**WORK TASK:** Below are entries. Give back exactly the lines from the one containing "Leu13, which skims" through the one containing "## 8. Asp16Ser and Phe20Met", inclusive, without the pictures.

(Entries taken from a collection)

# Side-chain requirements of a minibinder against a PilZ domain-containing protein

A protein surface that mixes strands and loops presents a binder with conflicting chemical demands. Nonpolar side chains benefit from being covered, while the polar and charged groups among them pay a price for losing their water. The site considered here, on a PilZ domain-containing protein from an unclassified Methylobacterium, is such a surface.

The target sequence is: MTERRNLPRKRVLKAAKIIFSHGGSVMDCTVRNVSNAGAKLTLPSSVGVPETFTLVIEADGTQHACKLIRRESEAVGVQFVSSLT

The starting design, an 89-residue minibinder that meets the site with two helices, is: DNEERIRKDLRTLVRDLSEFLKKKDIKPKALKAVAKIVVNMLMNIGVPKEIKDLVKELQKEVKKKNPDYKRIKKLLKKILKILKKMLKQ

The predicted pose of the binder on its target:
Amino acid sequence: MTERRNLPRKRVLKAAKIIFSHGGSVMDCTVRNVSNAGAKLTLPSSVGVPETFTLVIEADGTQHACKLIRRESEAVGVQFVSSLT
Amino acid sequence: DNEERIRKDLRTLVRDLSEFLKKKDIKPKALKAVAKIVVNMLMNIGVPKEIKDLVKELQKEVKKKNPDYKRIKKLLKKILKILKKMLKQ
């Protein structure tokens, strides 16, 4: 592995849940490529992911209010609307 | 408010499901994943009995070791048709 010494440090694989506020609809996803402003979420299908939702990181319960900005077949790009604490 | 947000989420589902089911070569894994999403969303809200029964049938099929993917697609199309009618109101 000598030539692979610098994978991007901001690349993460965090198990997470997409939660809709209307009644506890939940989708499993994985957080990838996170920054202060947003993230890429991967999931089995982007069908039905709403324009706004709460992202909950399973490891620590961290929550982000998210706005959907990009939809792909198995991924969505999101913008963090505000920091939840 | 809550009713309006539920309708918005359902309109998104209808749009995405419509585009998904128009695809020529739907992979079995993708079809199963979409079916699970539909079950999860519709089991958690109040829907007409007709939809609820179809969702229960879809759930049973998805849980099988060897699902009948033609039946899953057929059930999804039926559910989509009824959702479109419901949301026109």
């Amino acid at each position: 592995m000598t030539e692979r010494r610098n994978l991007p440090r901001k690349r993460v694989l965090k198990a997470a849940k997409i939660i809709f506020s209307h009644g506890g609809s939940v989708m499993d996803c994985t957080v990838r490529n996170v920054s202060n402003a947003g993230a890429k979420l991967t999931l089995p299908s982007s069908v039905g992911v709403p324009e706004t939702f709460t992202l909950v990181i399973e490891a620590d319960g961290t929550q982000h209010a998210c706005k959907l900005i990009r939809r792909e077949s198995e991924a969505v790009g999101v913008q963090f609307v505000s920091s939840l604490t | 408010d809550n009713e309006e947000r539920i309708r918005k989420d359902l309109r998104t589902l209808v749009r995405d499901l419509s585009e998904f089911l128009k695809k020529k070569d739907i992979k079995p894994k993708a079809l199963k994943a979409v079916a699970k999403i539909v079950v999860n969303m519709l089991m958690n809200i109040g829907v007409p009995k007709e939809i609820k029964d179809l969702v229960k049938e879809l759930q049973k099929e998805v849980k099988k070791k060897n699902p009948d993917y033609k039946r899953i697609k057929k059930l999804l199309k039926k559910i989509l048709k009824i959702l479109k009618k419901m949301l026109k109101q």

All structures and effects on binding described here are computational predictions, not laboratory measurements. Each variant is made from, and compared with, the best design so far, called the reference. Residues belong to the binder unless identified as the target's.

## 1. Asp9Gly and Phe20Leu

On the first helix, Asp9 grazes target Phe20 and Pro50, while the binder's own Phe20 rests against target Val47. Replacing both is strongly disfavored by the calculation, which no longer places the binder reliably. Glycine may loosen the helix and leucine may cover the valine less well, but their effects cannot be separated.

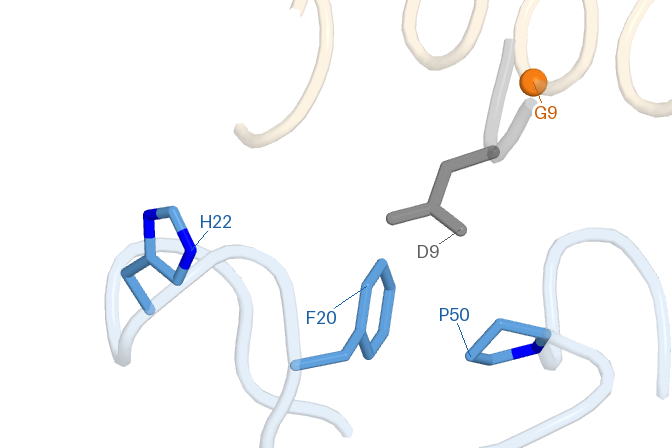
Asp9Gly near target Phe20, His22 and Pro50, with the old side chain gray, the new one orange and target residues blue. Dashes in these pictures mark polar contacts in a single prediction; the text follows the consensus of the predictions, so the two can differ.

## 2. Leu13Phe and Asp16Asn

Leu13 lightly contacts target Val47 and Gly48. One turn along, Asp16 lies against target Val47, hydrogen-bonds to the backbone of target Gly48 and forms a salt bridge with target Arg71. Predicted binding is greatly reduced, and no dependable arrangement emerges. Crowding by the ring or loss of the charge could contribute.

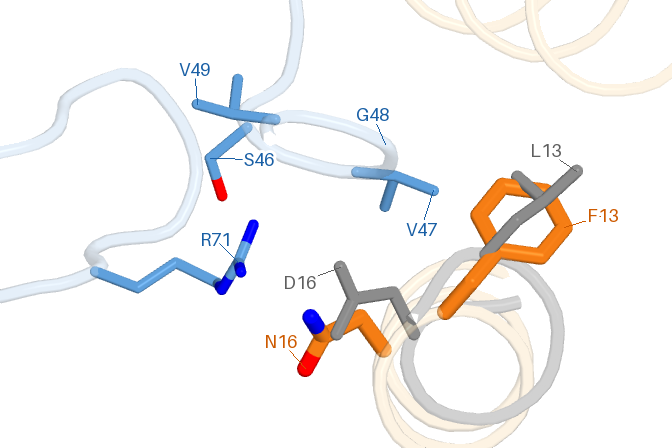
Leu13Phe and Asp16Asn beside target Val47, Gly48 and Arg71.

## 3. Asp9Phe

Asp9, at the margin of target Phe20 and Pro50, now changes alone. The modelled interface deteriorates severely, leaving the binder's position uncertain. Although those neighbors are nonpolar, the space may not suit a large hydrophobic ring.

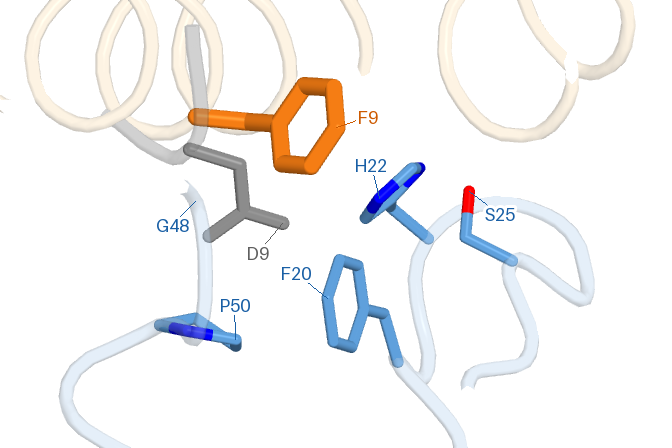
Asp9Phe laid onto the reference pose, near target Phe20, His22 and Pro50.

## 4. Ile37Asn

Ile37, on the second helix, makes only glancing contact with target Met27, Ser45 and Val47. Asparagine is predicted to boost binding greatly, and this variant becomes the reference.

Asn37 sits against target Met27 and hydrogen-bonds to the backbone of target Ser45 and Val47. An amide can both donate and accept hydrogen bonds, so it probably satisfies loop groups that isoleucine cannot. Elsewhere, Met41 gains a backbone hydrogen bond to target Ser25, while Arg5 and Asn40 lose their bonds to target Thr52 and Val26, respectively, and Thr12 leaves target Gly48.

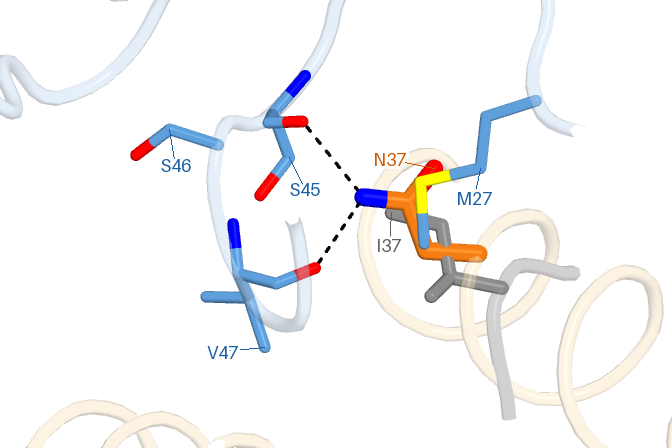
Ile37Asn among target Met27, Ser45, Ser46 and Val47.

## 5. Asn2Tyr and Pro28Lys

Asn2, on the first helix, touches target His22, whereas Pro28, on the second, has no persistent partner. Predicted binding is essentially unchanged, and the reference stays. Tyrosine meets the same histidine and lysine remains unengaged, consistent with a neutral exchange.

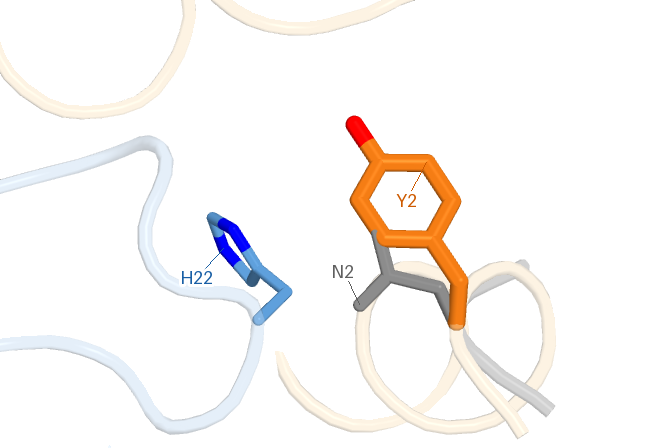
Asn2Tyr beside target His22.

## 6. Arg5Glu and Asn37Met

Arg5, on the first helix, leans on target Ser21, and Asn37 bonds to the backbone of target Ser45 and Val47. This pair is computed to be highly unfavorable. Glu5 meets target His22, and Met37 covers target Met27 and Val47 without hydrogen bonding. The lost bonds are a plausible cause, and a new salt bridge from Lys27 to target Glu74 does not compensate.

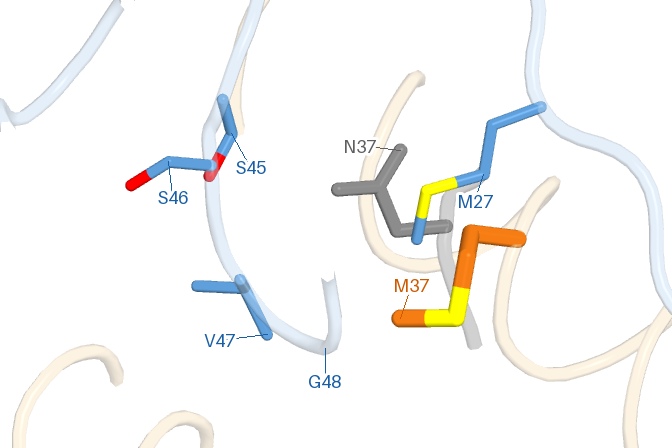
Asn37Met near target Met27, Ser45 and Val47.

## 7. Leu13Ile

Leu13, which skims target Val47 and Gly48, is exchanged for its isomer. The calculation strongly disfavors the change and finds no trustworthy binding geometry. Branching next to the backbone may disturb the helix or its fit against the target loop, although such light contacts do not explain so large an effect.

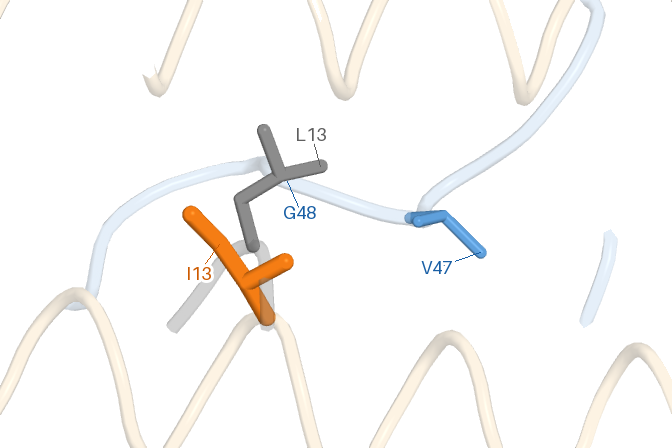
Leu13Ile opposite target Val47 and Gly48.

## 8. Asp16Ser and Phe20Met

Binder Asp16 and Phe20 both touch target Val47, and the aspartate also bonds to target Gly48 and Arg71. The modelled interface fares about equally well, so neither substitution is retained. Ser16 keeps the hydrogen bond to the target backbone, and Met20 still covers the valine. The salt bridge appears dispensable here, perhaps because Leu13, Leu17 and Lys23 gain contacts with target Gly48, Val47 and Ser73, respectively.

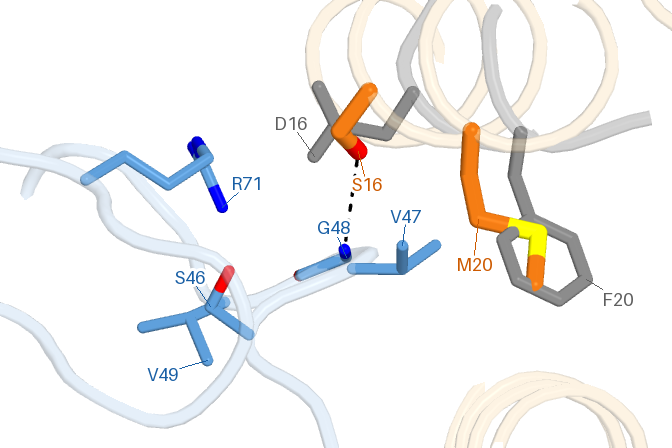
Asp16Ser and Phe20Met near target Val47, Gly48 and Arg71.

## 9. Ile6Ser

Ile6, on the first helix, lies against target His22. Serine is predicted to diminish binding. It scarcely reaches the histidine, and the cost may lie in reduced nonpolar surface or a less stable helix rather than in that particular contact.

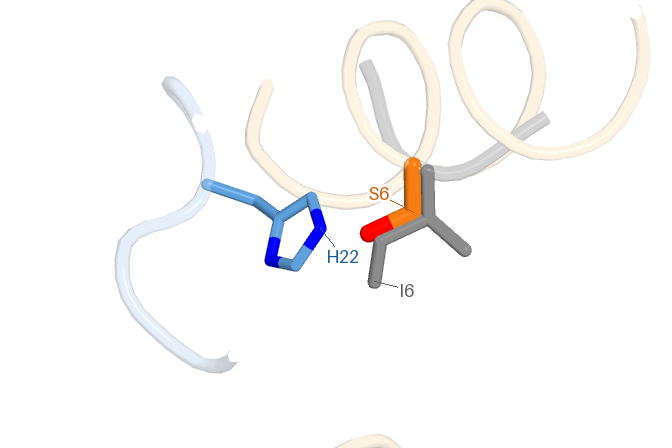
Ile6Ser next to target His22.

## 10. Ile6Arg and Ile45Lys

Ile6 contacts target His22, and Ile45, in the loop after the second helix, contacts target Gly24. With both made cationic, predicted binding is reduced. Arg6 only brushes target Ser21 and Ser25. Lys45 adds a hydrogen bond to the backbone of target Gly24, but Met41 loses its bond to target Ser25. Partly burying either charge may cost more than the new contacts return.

**ANSWER SPACE:**
Leu13, which skims target Val47 and Gly48, is exchanged for its isomer. The calculation strongly disfavors the change and finds no trustworthy binding geometry. Branching next to the backbone may disturb the helix or its fit against the target loop, although such light contacts do not explain so large an effect.

Leu13Ile opposite target Val47 and Gly48.

## 8. Asp16Ser and Phe20Met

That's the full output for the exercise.